In 2006 another joint team of U.S. and Russian researchers from the Lawrence Livermore National Laboratory and the Joint Institute for Nuclear Research reported detecting element 118, based on experiments conducted with the cyclotron at Dubna. Three atoms of element 118 were produced by bombarding a californium target with calcium ions. The new element had a half-life of only about a millisecond and decayed to element 116 and then to element 114 by releasing alpha particles (two protons and two neutrons bound together). Theory predicts that element 118—temporarily called ununoctium (Uuo)—should be a noble gas that would fit below radon on the periodic table of elements. A claim made by other researchers in 1999 that element 118 had been observed was retracted in 2001.

III

Naming of New Elements

For several years some international competition existed for naming these later entries in the periodic table. The International Union of Pure and Applied Chemistry (IUPAC), which oversees the naming of chemical entities, officially designates the permanent names given to these elements once their discoveries are confirmed.

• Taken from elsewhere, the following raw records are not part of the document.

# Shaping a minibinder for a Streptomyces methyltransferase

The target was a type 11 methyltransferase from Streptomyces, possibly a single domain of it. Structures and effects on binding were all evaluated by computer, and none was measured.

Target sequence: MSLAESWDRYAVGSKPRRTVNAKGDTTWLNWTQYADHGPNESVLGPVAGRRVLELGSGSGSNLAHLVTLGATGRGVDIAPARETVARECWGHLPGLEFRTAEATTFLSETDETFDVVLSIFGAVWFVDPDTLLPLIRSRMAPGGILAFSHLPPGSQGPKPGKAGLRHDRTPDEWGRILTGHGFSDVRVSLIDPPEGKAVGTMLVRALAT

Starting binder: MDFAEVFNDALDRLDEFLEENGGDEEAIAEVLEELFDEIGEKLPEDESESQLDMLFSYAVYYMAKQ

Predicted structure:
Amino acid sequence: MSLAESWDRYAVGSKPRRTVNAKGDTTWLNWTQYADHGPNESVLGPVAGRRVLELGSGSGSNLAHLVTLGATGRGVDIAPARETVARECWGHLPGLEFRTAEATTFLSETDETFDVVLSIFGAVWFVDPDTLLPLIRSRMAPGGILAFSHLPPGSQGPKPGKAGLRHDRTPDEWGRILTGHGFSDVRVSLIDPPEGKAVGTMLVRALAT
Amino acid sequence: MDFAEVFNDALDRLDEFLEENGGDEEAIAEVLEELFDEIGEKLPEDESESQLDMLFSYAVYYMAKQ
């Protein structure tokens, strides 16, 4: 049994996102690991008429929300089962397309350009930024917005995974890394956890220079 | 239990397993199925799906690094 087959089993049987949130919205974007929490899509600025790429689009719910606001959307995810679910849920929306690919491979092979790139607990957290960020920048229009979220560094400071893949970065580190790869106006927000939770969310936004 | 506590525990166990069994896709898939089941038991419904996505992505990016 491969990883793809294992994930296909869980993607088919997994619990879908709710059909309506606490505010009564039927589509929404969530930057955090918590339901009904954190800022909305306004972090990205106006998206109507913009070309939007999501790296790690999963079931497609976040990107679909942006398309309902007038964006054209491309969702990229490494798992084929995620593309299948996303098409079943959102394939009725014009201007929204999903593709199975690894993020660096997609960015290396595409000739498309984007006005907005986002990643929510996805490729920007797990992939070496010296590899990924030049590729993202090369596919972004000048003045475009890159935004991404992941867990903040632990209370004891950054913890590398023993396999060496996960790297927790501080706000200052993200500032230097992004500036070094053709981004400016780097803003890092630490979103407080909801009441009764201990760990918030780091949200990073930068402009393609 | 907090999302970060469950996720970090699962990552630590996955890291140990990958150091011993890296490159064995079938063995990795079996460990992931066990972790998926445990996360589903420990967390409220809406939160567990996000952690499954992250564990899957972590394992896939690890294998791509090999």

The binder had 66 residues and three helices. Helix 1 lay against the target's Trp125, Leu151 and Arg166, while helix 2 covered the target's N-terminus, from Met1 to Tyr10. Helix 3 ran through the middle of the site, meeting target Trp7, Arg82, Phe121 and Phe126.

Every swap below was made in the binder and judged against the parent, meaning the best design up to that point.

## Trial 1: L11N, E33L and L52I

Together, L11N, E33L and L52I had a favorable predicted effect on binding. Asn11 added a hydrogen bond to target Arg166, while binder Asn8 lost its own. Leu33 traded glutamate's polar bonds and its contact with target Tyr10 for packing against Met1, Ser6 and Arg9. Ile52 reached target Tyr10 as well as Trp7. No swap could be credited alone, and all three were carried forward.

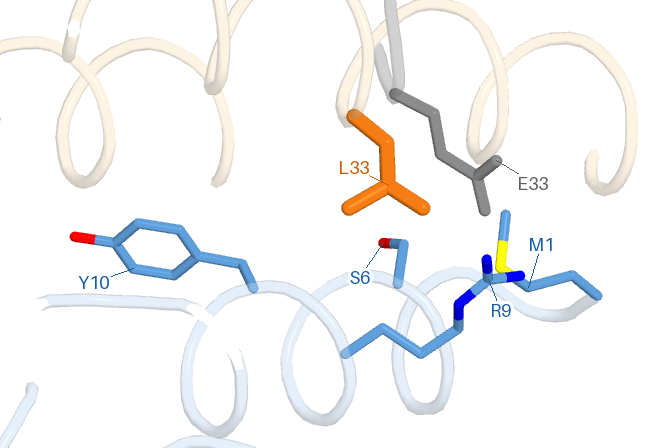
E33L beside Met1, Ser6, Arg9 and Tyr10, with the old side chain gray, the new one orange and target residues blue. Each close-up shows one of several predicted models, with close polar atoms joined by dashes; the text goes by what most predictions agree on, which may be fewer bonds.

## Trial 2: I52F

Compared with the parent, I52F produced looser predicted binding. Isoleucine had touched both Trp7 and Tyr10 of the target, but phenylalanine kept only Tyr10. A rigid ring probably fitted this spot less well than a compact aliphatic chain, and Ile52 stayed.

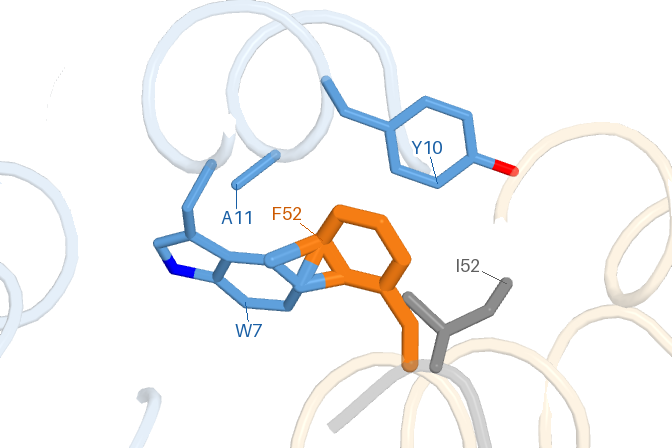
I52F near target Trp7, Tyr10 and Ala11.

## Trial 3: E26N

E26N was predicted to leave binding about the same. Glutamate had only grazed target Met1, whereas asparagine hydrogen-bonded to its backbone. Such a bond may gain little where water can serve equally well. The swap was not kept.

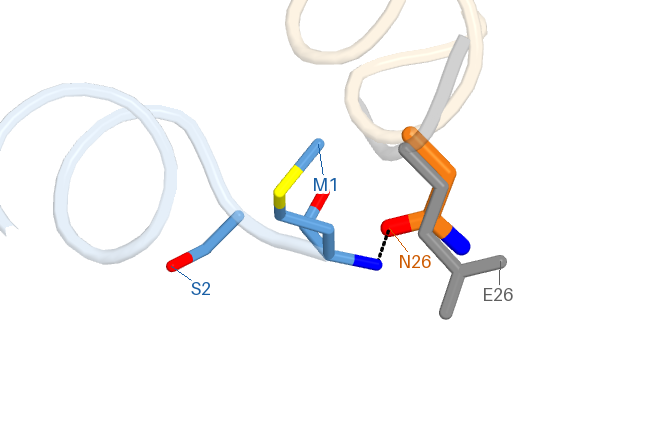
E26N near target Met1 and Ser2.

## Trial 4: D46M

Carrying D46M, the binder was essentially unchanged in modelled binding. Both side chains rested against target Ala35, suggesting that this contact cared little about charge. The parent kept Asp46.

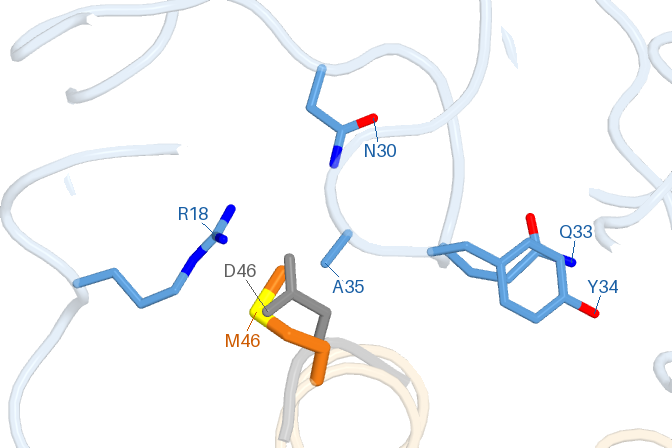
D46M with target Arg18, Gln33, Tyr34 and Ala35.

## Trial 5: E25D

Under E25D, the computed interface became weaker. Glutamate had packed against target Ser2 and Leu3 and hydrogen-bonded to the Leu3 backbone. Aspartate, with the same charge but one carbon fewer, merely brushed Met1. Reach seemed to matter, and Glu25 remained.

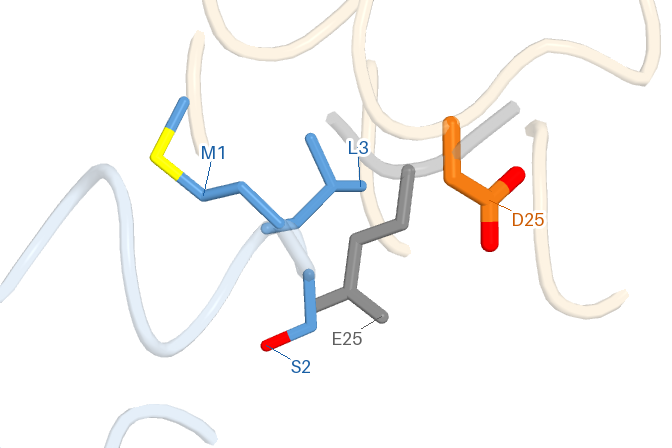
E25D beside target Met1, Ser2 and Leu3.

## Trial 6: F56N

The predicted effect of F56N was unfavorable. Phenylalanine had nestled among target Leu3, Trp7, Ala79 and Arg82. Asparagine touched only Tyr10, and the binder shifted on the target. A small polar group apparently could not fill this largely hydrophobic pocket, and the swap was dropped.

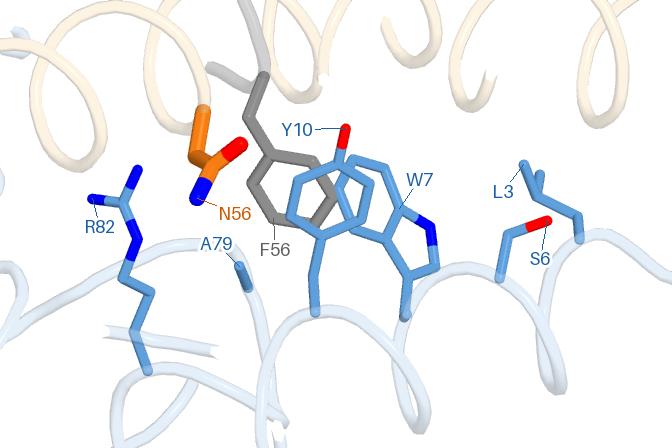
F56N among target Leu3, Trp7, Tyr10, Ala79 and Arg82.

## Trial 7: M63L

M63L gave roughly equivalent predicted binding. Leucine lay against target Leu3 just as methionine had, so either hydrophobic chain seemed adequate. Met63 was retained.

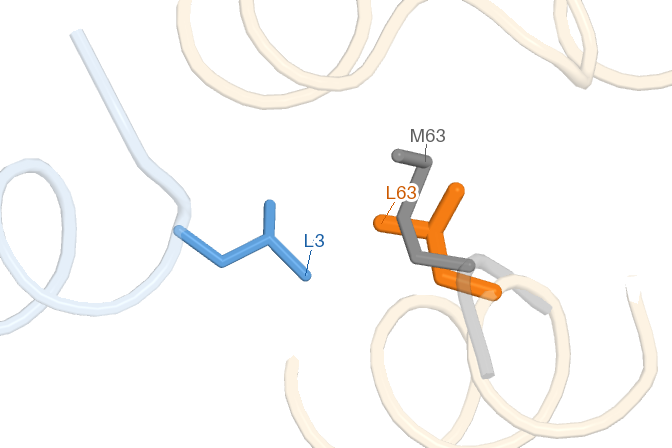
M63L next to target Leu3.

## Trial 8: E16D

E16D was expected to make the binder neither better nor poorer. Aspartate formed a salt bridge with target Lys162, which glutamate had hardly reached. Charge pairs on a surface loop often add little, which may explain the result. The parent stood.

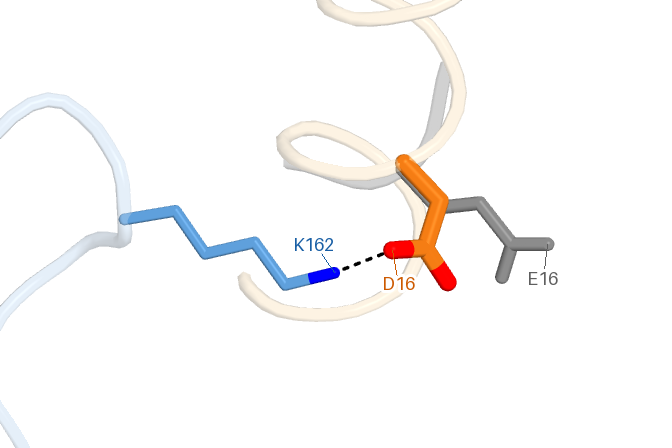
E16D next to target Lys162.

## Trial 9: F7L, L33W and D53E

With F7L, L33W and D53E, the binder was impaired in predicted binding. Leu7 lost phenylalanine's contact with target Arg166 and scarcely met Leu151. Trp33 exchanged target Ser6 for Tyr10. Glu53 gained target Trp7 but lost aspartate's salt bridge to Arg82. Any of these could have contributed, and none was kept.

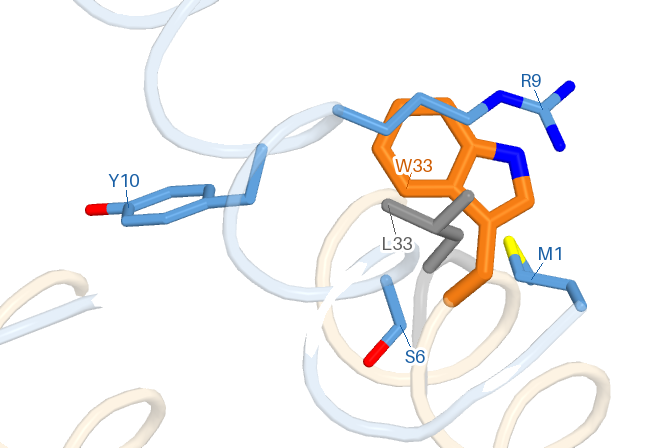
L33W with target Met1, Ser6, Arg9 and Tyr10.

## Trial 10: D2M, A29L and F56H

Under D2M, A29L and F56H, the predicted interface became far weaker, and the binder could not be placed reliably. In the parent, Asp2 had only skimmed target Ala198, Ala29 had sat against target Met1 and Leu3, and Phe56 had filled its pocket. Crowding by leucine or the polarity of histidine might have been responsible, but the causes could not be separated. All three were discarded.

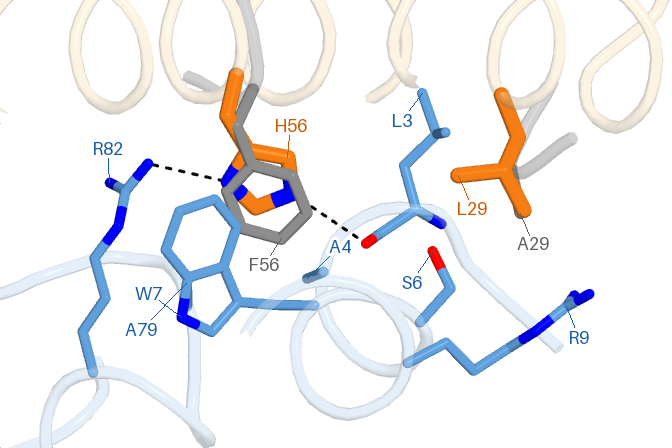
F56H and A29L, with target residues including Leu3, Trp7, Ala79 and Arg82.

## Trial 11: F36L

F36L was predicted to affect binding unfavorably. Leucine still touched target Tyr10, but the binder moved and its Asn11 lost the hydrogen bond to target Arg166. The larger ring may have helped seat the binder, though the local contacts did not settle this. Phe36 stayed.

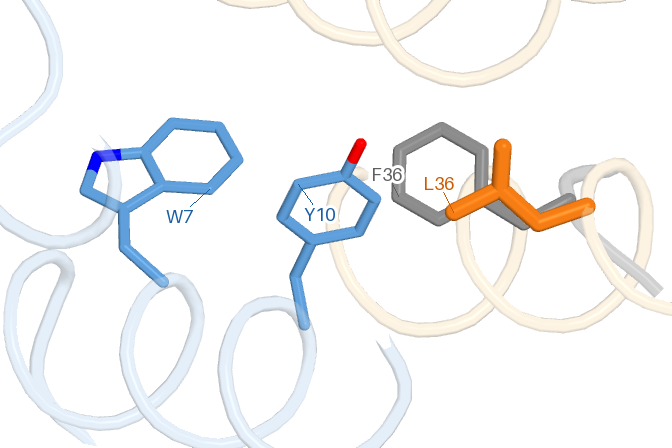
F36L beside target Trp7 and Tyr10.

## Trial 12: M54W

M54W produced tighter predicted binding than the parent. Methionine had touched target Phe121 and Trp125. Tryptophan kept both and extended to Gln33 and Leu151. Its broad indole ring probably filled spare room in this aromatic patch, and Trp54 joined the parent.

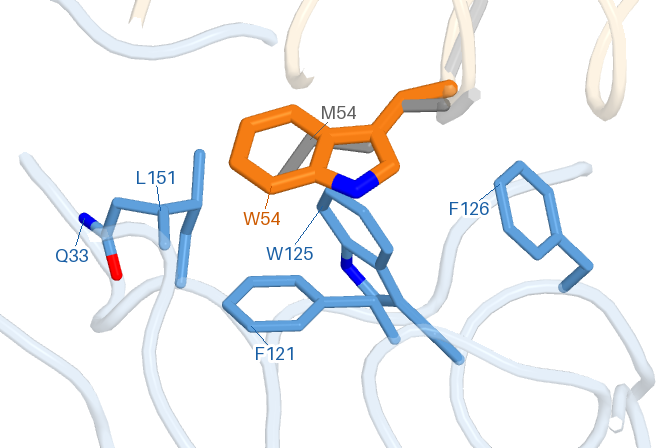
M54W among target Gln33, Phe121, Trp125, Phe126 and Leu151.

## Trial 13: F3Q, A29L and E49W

Unconfirmed elements are known by temporary names determined by a system that uses the Latin words for the atomic number followed by the suffix -ium. The temporary name for element 116, for example, is ununhexium: un (one) + un (one) + hex (six) + ium.

IV

Production and Uses

The radioactive decay rates of the transuranium elements tend to increase with increasing atomic number. The very heavy transuranium nuclei, such as californium, tend to fission spontaneously. As a result, it is extremely difficult to manufacture large quantities of the elements heavier than plutonium. This problem is being overcome by bombarding uranium and plutonium with very intense streams of neutrons in reactors such as the High Flux Isotope Reactor at Oak Ridge National Laboratory in Tennessee. In the mid-1970s this reactor was producing several milligrams per year of berkelium, californium, and einsteinium, and small amounts of fermium. In addition, nuclear explosions, which release very high neutron fluxes, can be designed specifically to encourage the instantaneous production of the heavy elements einsteinium and fermium. Some transuranium elements, such as plutonium 238, have been used as extremely compact and dependable sources of power. These sources convert radioactive-decay heat directly into electricity. Other transuranium isotopes, such as americium 241 and californium 252, have medical and industrial uses.